As introduced in the Chap. 2, Dion–Jacobson-type layered perovskites have attracted much attention because of their novel physical and chemical properties such as ferroelectricity, photocatalyst, magnetism, and electrical conduction. The research in the caption presents a series of Dion–Jacobson phases of oxide-ion conductors. Dion–Jacobson phase CsLa₂Ti₂NbO₁₀₋δ and its related compounds of CsLn₂Ti₂NbO₁₀ (Ln = La, Pr, Nd, Sm, Gd, Ho, and Yb) and CsLa_2–xM_xTi_2+yNb_1–yO_{10–x/2–y/2} (M = Ca, Sr, and Ba; x = 0, 0.1; y = 0.1, 0, and –0.1) were synthesized and some of the compositions’ electrical conductivity and crystal structure were investigated from room temperature to high temperature. Unlike the CsBi₂Ti₂NbO_10–δ discussed in the Chap. 2, Rietveld's analysis of high-temperature neutron and synchrotron X-ray diffraction data revealed no phase transition from room temperature to 800 °C in the mother phase of CsLa₂Ti₂NbO_10−δ, exhibiting good practical realizations and applications. Bond-valence-based energy landscapes of a test oxide ion show two-dimensional oxide-ion diffusion along the edges of an octahedron in the perovskite layers. The larger-sized Cs in CsLa₂Ti₂NbO_10–δ make the larger bottlenecks for oxide-ion migration, which leads to the lower activation energy for the oxide-ion conduction. The present finding of oxide-ion conductivities in the Dion–Jacobson phase CsLa₂Ti₂NbO_10–δ indicates that the wide possibility of Dion–Jacobson phase as oxide-ion conductors would open up new horizons in the discovery of other novel oxide-ion conductors, which based on the reported Dion–Jacobson phases.

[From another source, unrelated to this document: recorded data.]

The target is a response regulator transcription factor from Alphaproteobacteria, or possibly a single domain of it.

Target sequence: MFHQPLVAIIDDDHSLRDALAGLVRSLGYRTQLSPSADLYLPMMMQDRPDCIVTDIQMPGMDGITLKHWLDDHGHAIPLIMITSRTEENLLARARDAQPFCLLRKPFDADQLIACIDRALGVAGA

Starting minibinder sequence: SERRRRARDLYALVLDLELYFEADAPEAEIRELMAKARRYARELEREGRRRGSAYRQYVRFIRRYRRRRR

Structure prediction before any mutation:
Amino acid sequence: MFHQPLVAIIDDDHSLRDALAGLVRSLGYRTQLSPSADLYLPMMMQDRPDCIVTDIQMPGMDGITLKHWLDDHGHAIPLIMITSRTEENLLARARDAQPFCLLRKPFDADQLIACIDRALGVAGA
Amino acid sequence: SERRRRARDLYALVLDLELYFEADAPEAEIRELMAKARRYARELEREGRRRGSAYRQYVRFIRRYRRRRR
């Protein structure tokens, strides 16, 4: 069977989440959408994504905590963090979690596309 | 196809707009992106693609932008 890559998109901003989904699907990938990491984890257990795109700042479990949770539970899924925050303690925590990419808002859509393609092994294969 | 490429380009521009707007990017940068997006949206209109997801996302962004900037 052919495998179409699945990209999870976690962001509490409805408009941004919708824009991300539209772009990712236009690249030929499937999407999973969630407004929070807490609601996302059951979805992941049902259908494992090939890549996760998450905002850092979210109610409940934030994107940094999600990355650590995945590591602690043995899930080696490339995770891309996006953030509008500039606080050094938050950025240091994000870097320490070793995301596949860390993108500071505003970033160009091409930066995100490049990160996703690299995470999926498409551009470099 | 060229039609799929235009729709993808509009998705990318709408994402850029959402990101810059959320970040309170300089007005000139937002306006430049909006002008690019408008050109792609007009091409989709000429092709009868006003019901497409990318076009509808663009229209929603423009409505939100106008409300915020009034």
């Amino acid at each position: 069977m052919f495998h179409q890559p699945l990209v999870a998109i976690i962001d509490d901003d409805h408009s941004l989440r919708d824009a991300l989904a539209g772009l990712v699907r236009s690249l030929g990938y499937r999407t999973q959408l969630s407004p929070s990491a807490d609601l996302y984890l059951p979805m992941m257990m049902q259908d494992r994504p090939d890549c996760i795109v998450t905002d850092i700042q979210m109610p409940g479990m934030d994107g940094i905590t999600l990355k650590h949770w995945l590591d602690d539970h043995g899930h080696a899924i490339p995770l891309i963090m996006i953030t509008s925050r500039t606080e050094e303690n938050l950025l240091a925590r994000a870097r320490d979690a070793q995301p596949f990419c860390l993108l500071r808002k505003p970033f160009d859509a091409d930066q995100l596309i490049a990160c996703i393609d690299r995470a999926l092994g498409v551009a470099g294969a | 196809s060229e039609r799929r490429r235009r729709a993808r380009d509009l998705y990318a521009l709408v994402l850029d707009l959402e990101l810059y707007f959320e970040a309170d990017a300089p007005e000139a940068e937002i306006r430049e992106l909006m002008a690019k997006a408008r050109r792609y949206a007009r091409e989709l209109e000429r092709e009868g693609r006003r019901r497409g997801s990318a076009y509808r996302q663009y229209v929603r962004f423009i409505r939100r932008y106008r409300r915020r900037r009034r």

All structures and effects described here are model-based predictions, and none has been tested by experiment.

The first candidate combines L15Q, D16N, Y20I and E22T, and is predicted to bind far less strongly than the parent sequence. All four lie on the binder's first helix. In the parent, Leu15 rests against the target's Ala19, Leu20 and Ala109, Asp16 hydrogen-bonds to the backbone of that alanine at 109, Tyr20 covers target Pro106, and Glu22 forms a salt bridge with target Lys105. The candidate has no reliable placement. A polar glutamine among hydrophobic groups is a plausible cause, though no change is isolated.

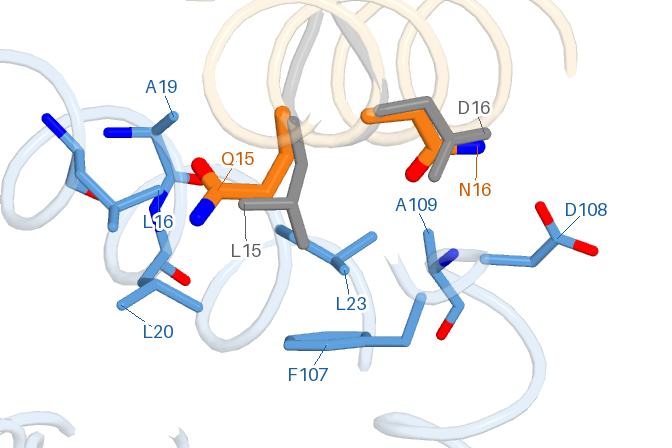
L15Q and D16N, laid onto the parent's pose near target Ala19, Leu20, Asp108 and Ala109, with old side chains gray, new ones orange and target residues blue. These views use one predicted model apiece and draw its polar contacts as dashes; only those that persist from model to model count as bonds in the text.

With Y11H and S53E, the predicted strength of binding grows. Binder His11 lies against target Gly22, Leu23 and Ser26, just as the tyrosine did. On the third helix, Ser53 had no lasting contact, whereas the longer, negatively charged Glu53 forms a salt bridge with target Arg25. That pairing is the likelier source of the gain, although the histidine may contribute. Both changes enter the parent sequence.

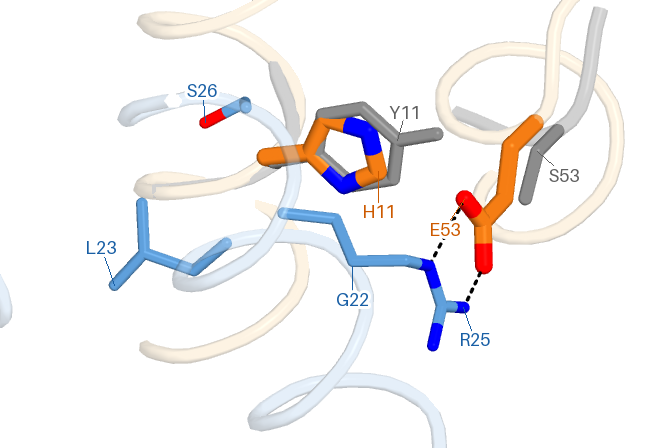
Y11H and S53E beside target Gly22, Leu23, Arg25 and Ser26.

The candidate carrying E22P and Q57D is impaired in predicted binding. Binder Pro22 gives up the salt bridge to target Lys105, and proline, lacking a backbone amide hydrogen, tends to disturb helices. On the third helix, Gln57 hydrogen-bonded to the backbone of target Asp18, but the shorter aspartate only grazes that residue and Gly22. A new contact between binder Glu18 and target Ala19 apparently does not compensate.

Parts of this paper have been published in the following journal articles.

Zhang, W., Fujii, K., Ishiyama, T., Kandabashi, H., & Yashima, M. (2020). Dion–Jacobson-type oxide-ion conductor CsLa 2 Ti 2 NbO 10 − δ without phase transitions. Journal of Materials Chemistry A, 8(47), 25,085–25,093.

Oxide-ion conductors exhibit many applications in various electrochemical devices such as solid-oxide fuel cells, gas sensors, and separation membranes. And the oxide-ion conductivity of a material is strongly dependent on its crystal structure. Therefore, it is important to discover new structural families of oxide-ion conductors.